**Goal of the exercise**
Scan the lines below for "nanobody" and copy the matches.
(Entries shown begins)
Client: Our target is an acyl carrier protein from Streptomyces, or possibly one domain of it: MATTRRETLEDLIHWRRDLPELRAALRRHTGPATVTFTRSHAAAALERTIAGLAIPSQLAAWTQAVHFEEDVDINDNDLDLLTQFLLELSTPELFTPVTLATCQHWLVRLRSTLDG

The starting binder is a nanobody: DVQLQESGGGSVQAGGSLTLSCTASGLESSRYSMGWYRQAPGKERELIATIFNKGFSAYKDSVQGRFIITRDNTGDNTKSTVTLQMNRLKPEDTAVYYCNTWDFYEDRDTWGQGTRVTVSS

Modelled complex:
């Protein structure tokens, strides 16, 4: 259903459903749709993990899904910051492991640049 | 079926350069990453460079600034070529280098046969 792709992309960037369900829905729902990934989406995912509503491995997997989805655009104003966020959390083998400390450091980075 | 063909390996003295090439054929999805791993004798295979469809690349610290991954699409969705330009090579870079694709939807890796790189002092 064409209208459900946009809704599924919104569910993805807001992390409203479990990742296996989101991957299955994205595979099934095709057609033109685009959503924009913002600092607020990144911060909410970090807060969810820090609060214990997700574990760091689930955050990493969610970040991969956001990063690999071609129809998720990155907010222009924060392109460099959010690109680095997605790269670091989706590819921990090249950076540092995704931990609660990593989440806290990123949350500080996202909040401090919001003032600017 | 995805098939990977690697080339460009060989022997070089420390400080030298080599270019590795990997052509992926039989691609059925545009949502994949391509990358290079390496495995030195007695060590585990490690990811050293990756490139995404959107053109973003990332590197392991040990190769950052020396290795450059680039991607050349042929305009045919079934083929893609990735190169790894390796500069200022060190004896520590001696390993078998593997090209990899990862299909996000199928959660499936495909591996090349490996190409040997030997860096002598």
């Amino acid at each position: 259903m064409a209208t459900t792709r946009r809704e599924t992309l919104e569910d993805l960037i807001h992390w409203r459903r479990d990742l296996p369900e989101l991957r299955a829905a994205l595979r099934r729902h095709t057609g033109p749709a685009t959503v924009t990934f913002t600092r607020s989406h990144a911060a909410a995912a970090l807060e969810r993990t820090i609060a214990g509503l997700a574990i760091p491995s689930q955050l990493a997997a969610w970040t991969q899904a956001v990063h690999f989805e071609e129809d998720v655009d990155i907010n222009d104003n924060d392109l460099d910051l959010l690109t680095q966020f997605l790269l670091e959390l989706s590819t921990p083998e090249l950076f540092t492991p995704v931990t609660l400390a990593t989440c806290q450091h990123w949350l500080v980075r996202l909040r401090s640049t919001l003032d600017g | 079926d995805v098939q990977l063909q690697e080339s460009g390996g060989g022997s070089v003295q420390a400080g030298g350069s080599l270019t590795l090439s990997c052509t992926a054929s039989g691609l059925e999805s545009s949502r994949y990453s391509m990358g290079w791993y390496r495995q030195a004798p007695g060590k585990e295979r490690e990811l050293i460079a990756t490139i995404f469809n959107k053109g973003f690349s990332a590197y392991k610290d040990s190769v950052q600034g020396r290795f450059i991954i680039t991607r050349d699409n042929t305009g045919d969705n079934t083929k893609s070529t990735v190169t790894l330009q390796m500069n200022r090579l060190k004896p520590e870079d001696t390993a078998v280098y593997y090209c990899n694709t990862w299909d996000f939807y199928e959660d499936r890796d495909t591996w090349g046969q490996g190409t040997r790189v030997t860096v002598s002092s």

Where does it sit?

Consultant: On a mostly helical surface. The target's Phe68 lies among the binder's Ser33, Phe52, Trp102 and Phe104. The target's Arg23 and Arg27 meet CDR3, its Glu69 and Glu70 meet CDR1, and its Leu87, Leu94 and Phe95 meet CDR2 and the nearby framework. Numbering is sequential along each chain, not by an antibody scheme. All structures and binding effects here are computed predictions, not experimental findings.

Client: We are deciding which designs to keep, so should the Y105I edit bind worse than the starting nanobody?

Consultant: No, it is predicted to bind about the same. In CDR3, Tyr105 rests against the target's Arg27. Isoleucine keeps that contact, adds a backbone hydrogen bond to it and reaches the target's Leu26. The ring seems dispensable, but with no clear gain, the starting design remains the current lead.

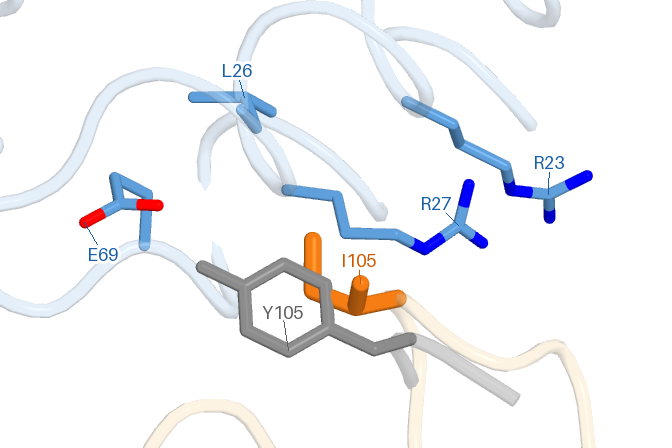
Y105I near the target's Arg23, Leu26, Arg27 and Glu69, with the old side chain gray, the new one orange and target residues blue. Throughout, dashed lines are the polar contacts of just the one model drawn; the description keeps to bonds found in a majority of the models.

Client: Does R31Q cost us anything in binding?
(Entries shown ends)
**The answer**
The starting binder is a nanobody: DVQLQESGGGSVQAGGSLTLSCTASGLESSRYSMGWYRQAPGKERELIATIFNKGFSAYKDSVQGRFIITRDNTGDNTKSTVTLQMNRLKPEDTAVYYCNTWDFYEDRDTWGQGTRVTVSS
Client: We are deciding which designs to keep, so should the Y105I edit bind worse than the starting nanobody?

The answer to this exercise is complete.